冰蕊一聽這話,就知道她是在問德妃賈元春的境況如何。
可莫說是她,就連熹妃怕也難将觸角,深入到景仁宮内。
因此隻能吞吞吐吐的道:“這……這倒沒聽說有什麽變化。”
“沒用的東西!”
榮妃斥罵一聲,二話不說轉頭就回了屋内。
“娘娘、榮妃娘娘!”
冰蕊頓時急了,正待爬起來追上去,後面卻早撲上來兩個惡婦,倒曳着她的雙腿,便往那污泥糞土裏拖。
“不、不、不要!榮妃娘娘救我!娘娘救我!”
冰蕊竭力掙紮,卻怎奈又有數人圍攏上來,不多時那呼救便化作了撕心裂肺的哭嚎……
與此同時。
東屋内,高瘦婦人收回了目光,轉頭道:“那位貴人,近來有點跳啊。”
“嗯。”
西牆的佛龛前,一個面容姣好的少婦正合十跪坐,聞言,卻隻是微微應了一聲。
高瘦婦人并不氣餒,又往前湊了湊,悄聲道:“這倒也罷了,可她問來問去都是在打聽景仁宮的消息——怕是個‘睚眦必報’的主兒。”
少婦依舊隻是‘嗯’了一聲。
“她要真翻了身……”
高瘦婦人咂咂嘴,再次壓低嗓音:“要不要掐了這禍根兒?”
說着,橫手在細細的脖頸上一抹。
少婦默然了,半晌悠然一歎:“阿彌陀佛。”
高瘦婦人立刻挺直了身闆,眼中滿是狠厲之色。
當初榮妃剛被送到安樂堂的時候,因爲身份尊貴,又是皇帝的寵妃,誰也不敢保證她會不會有翻身的一天,故而頗受這些獄霸的禮遇。

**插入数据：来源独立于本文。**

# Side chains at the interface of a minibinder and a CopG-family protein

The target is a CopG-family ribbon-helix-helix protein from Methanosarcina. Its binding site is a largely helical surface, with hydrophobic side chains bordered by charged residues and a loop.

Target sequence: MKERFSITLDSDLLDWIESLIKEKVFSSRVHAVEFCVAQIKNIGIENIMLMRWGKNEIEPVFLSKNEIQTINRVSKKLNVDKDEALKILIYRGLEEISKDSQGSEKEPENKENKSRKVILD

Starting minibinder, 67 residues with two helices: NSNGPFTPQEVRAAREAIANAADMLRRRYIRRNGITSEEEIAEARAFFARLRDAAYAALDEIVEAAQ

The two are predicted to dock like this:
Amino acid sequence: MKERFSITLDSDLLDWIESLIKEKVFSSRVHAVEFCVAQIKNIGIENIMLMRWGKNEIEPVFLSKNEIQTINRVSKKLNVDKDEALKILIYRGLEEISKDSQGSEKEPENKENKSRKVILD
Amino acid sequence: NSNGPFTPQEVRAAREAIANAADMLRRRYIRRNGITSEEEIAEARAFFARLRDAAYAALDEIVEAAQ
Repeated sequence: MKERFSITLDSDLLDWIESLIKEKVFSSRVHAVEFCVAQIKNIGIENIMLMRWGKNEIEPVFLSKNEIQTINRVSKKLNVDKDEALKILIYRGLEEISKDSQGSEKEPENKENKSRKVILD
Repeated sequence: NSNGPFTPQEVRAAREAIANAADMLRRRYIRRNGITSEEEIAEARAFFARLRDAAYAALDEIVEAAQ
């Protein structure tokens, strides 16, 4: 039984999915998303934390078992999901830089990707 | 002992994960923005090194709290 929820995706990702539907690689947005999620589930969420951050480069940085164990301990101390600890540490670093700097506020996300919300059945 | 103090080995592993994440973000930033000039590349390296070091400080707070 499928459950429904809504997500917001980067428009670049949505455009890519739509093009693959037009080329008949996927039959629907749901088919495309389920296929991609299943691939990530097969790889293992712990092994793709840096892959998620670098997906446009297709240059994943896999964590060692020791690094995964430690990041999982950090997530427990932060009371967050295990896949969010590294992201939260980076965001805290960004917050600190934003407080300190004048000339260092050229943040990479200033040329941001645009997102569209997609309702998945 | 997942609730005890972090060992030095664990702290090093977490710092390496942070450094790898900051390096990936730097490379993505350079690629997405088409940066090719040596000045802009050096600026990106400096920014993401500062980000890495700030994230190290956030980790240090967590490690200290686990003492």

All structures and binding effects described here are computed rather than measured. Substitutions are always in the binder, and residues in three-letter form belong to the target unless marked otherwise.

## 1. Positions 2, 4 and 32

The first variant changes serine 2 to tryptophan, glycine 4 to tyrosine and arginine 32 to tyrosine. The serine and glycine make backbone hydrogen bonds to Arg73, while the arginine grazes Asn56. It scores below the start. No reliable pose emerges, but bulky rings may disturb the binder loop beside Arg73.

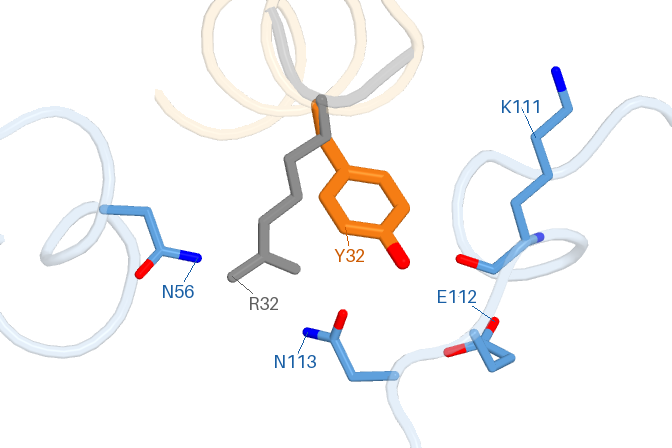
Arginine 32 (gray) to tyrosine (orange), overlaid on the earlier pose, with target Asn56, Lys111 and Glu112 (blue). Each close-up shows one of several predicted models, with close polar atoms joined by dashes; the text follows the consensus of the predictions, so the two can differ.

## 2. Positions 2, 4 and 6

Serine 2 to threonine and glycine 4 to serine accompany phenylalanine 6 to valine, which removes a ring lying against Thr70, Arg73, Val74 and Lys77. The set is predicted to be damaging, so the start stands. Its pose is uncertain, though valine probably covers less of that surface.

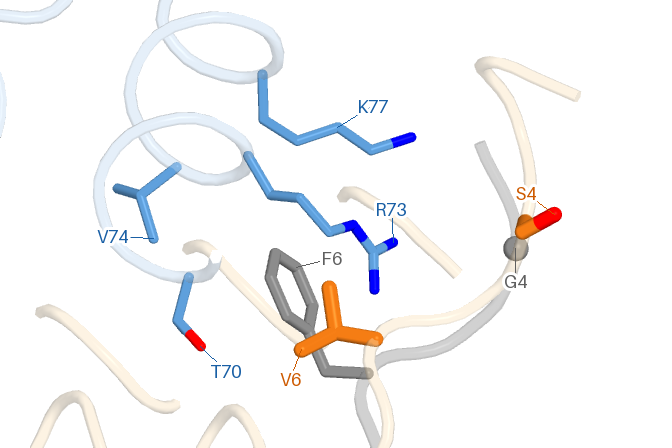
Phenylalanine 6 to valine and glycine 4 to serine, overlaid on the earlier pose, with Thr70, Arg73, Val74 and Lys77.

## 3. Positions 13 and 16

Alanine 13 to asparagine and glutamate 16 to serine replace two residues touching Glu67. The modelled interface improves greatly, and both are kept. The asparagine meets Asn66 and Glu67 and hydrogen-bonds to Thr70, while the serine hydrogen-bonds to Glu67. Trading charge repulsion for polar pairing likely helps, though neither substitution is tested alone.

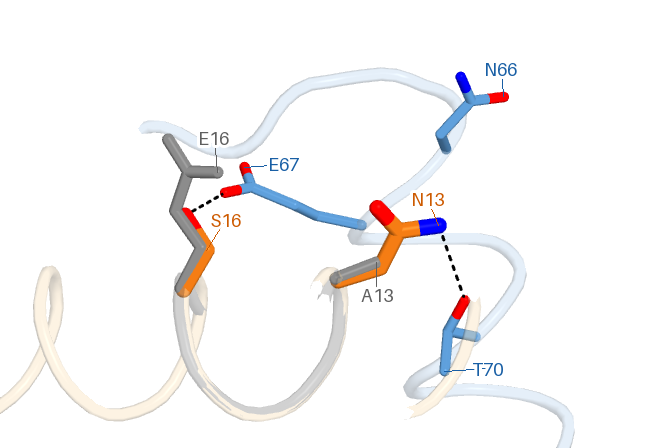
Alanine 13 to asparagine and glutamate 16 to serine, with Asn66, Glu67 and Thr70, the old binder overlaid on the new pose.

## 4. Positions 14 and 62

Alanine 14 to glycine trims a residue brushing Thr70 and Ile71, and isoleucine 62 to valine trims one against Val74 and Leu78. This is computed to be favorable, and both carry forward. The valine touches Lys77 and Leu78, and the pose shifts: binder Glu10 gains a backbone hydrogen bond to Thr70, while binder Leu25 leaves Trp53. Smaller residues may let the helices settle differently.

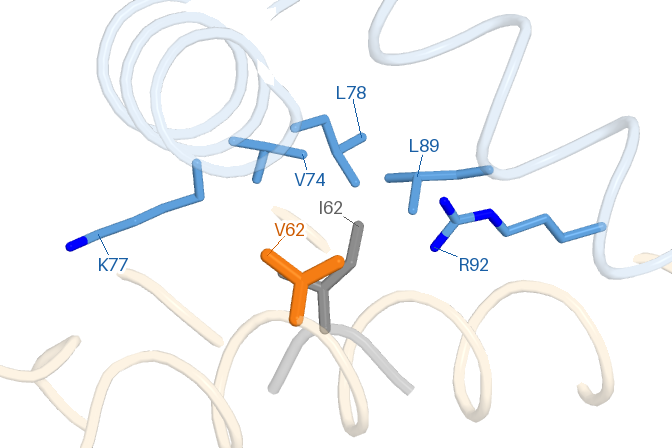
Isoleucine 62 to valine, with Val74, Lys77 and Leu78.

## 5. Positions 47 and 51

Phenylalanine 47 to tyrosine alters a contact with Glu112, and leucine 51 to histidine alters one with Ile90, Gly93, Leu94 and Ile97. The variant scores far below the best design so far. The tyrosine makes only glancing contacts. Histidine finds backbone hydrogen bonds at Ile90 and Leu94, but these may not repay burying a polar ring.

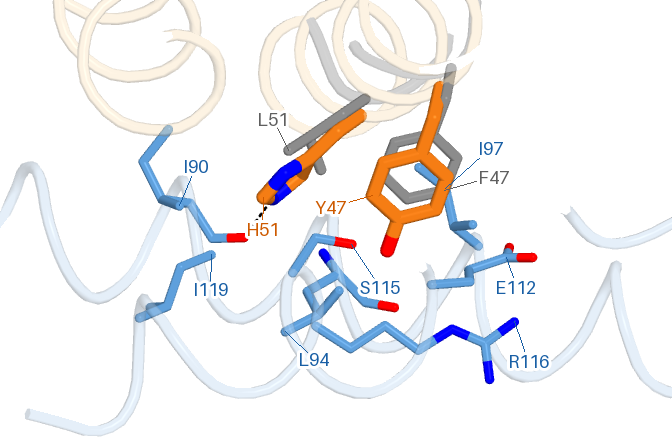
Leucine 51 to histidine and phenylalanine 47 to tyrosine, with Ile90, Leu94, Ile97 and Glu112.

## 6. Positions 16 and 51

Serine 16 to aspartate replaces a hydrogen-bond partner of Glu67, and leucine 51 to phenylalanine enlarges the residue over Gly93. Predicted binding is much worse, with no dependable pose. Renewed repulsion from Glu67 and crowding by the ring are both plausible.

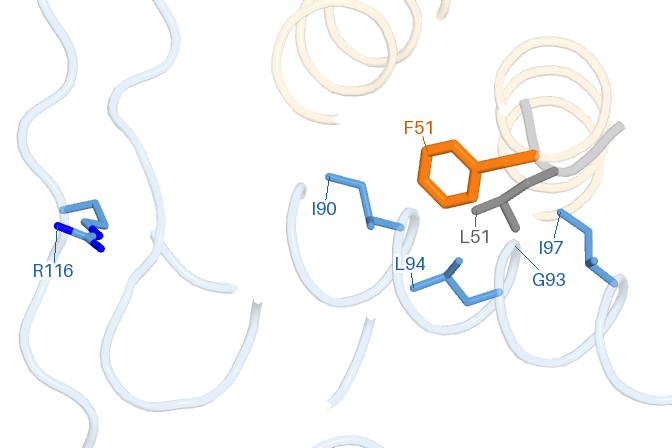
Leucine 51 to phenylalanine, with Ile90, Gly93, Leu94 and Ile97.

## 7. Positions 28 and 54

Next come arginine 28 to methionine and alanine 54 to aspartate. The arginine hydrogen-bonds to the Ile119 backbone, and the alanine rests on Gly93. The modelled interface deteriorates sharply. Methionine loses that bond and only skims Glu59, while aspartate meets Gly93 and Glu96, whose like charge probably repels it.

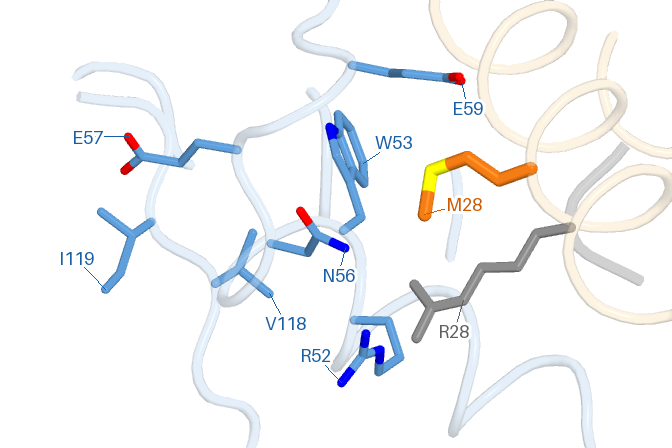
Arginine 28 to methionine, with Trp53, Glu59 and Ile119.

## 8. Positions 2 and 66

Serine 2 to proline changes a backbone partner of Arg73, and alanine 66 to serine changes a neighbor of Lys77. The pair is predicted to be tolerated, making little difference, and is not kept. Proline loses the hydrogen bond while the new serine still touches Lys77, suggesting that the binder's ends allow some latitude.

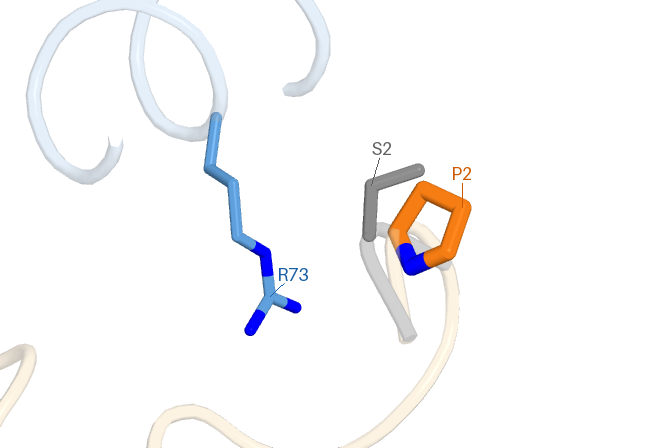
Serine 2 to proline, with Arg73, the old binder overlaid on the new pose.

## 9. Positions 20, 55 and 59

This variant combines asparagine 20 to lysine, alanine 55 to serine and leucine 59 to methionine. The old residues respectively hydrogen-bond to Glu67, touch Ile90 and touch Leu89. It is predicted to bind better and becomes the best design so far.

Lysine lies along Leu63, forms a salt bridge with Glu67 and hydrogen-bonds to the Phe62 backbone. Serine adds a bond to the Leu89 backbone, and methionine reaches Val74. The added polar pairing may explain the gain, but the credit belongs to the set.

但後來二皇子降生,易儲之論一日盛過一日,就連禁锢在此的婦人門,也都笃信今日的德妃,必是未來的太妃娘娘。
于是對榮妃的态度,便每況愈下。
前些日子,這瘦高婦人甚至找了個借口,狠狠折辱了她一番。
卻哪曾想到風雲突變,二皇子突然病故,連太妃也因此撒手人寰了。
據傳這榮妃可是曾與太子有舊的,若日後太子登基……
也難怪瘦高婦人,忍不住要先下毒手!
卻說見那少婦依舊在禮佛,高瘦婦人悄然退到門外,将幾個的手下喚到近前,剛提點了幾句,忽聽門外又是嘩啦啦鐵索響動。
“呦,今兒這雛來的可是不少呢!”
高瘦婦人抿着嘴一笑,正準備帶人躲進屋内,好重演方才那一幕,卻不曾想幾個太監已然明火執仗的闖将進來。
“榮妃娘娘何在?請容妃娘娘出來接旨!”
高瘦婦人心頭狂跳,惶恐的望着那太監,直到身旁的手下提醒,這才急忙跪倒在地。
不多時,榮妃也聞訊迎了出來,拜倒在那傳旨的太監身前。
“陛下口谕:德妃心憂成疾,景仁宮不可一日無主,特敕榮妃重入景仁宮,暫代德妃之職。”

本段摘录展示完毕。